Screenplays are not movies. They are carefully, thoughtfully, and deliberately written documents that propose the final movie, but must also evoke the great values and actions in the story.
These very talented people who make your movie are not simply interested in putting on a show and making a lot of money. I believe they are truly committed to using their artistic talents to illuminate a small part of the human condition.
BTW, if your script is not exciting to read, it will not be exciting as a movie — and I don’t mean you’re going to use exciting language. Producers, actors, everybody knows what an exciting script is and it has little to do with the language (while in a novel, language is almost everything).
The two major questions:
• Is the story always being told?
• Are we intensely interested in what the protagonist is going to do next?
In the 1930s, George Bernard Shaw, the leading dramatist of his generation, was lunching with Louis B. Mayer, founder of MGM Studios and, at that time, easily the most powerful man in movies (especially according to himself ). Wanting to impress Shaw with his respect for aesthetics and high art Mayer expounded for some time on the subject of artistic values, showing off his knowledge while Shaw politely listened and chewed. When Mayer took a pause, Shaw was said to remark: “Mr. Mayer, that’s all very admirable. But you’re talking about art. I am here to talk about commerce.”
More shocking news: the two are not necessarily mutually exclusive. Somehow, a myth has developed that the two are worlds apart. Certainly, there is a long history of films that were not very artistic but were nonetheless commercially successful. But, by and large, the most successful movies of the last one hundred years were both commercially and artistically successful.
Your script can be artistic AND commercial. This runs the full spectrum from Dumb & Dumber to Chinatown to Breaking the Waves to The Sopranos and long-running sitcoms like Friends. Good stories are simply good and appeal to a wide audience and continue to do so for very long periods of time. If you can still look at Da Vinci’s “Mona Lisa” after 500 years, then let’s admit it, that’s some great work of art and, in its way, has been very commercially successful. The same thing applies to movies: if you can watch a film over and over again without getting sick of it (my minimum is ten times) then that movie is a damn good movie and goes on the permanent “art” shelf.
This Book . . .
The primary focus of this book is two-tiered.

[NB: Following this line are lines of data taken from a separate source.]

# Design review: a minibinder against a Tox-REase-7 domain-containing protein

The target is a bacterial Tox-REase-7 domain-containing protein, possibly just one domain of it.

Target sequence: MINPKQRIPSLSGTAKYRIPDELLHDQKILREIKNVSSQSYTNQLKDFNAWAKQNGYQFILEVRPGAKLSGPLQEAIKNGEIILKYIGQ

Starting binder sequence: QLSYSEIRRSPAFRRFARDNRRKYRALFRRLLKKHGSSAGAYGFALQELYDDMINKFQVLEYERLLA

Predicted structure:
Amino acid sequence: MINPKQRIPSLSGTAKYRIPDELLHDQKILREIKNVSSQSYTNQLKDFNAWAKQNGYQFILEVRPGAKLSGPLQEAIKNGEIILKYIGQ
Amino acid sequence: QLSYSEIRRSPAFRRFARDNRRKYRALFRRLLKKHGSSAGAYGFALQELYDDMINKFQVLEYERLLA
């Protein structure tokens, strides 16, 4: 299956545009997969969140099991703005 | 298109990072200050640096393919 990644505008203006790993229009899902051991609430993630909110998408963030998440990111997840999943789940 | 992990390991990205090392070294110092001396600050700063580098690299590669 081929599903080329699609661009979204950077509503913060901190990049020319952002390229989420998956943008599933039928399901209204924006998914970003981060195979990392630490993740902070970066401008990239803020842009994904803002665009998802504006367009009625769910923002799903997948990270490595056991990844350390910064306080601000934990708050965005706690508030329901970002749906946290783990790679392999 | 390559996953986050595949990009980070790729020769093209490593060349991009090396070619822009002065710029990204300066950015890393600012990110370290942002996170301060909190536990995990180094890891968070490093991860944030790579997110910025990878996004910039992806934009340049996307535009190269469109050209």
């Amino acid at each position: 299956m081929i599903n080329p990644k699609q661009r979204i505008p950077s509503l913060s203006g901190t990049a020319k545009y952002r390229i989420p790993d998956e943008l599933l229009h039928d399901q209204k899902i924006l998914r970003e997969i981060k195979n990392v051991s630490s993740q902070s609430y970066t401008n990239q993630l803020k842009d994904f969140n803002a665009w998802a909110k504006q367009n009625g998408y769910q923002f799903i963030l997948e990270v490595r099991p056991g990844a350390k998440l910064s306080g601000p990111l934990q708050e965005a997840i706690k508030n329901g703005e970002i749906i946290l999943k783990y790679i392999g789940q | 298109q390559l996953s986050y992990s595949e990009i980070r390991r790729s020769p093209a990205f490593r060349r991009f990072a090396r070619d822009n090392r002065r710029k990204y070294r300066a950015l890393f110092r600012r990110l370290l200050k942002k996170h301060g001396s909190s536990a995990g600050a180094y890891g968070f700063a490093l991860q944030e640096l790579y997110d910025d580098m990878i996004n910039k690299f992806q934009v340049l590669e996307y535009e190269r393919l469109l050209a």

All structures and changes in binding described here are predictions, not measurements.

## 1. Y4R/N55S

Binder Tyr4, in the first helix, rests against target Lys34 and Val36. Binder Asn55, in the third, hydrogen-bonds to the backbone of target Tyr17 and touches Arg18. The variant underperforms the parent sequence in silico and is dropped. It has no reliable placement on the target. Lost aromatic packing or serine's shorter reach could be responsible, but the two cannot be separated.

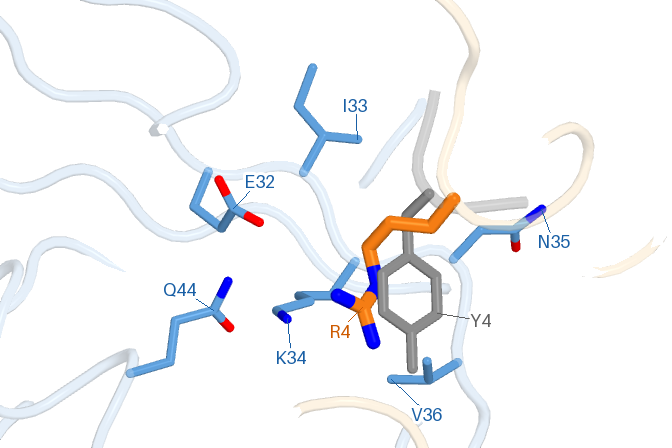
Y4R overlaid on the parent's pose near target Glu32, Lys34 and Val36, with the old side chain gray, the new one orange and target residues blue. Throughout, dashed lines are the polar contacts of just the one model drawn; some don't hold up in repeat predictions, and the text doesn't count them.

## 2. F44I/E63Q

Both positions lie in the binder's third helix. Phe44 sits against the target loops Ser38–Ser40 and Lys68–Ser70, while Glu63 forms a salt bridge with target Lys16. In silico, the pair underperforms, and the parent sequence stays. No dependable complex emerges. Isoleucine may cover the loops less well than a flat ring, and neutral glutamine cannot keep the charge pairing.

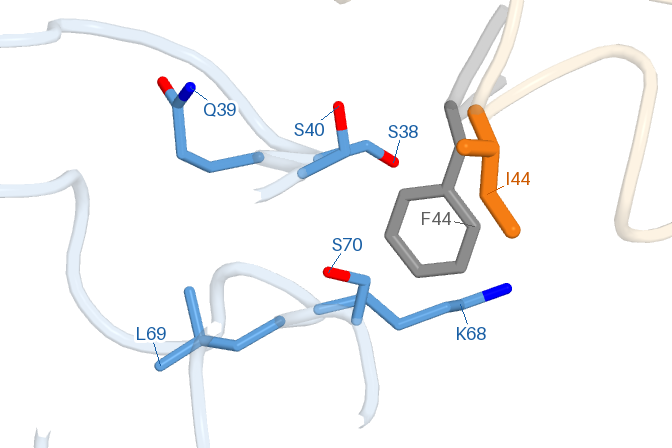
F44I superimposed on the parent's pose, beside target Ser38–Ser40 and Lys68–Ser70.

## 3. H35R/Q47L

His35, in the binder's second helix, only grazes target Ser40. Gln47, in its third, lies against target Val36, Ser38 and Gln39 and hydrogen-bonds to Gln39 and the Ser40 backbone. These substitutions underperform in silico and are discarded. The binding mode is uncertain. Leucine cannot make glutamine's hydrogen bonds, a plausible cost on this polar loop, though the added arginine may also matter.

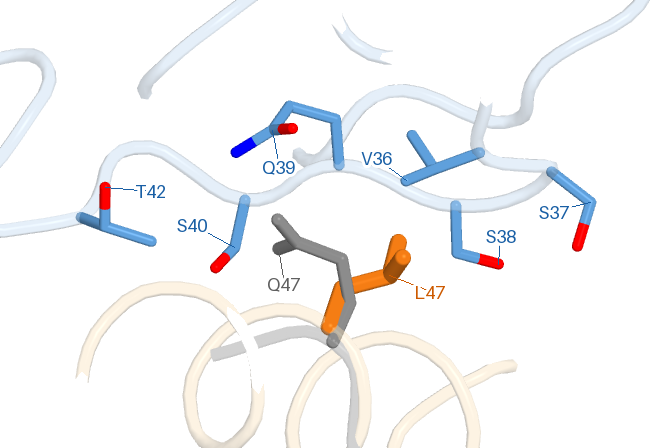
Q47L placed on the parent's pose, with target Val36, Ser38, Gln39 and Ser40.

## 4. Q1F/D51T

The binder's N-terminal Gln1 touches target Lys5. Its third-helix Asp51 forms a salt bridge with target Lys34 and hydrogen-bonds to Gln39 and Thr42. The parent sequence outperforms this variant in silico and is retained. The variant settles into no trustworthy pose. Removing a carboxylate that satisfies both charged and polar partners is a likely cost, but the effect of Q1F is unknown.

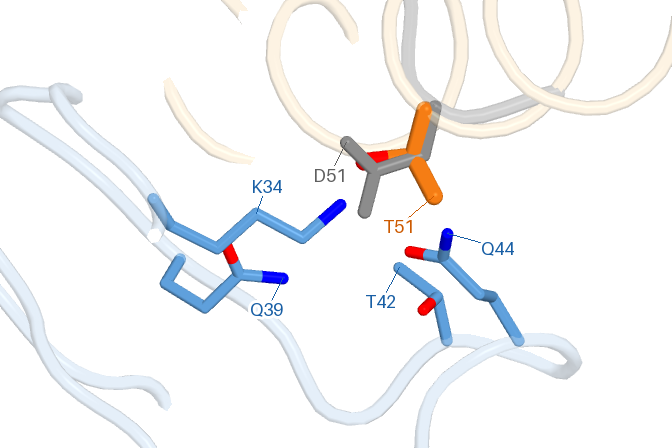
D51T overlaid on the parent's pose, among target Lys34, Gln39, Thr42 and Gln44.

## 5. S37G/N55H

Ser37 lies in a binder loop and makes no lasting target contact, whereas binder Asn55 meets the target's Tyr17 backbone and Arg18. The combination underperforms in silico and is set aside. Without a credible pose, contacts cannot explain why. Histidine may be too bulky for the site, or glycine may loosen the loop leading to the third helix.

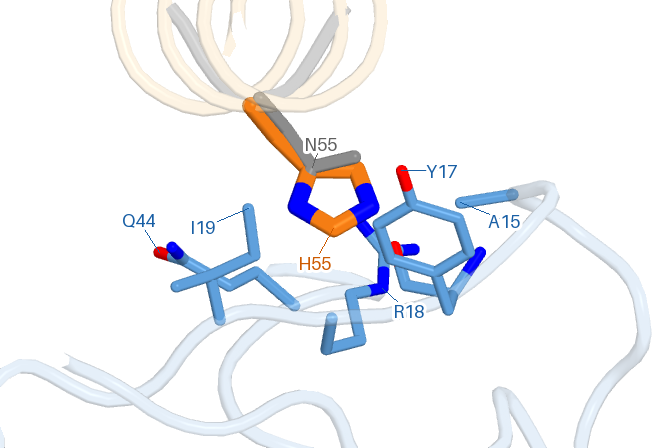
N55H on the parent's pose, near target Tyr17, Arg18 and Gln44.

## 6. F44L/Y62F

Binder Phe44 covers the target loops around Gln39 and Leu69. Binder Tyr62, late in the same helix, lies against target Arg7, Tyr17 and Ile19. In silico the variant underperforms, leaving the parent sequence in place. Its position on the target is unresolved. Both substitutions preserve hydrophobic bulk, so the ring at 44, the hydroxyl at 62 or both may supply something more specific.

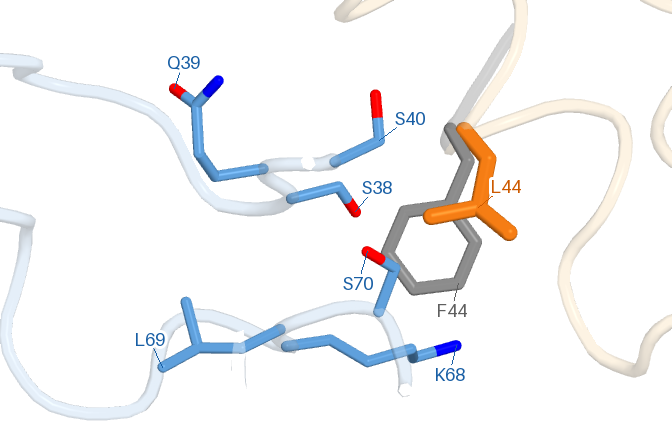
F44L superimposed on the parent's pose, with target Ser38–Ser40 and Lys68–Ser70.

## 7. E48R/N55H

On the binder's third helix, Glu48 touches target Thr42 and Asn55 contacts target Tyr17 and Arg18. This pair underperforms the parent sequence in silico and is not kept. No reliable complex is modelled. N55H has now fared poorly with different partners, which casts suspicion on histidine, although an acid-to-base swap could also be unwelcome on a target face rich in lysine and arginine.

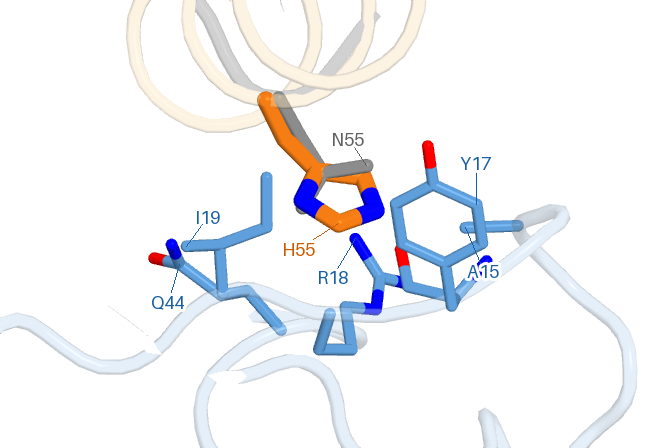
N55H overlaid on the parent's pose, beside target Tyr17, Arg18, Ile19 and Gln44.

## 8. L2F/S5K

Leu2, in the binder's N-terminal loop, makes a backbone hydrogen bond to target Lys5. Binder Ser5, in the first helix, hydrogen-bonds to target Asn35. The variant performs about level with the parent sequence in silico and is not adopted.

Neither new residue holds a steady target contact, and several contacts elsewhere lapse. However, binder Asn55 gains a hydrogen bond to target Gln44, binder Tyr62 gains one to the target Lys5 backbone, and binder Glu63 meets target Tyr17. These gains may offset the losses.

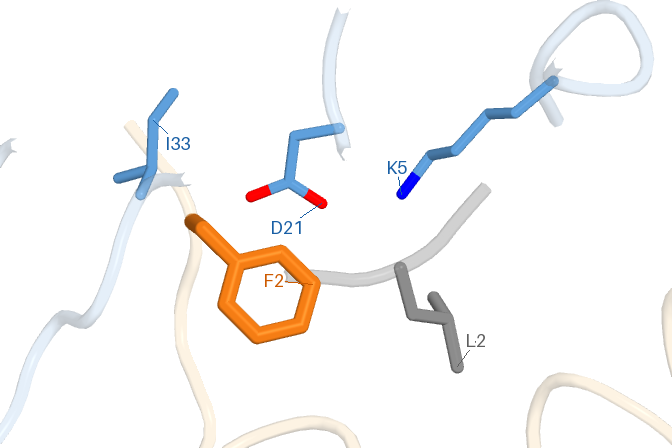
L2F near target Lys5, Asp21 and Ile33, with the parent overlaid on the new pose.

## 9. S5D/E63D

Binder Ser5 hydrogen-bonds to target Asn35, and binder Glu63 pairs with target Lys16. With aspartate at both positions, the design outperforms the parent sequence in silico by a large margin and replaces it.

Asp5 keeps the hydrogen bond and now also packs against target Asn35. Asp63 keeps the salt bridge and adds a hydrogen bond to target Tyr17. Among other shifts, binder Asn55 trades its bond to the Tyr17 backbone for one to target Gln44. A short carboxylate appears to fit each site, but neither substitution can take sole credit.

My experience and my mentors have taught me a most important principle:
Story = Structure
That’s because screenplays do not depend on “the writing” (language, style, voice, poetic ideas, grammatical mechanics) but on the structure (acts, scenes, lines of action — what’s happening and what characters are doing).
Screenplays are like presenting your idea of a human being by only showing the skeleton except you’re going to tell me, through the story, what this person will do when faced with certain choices. That’s action. That’s the basic DNA of a story.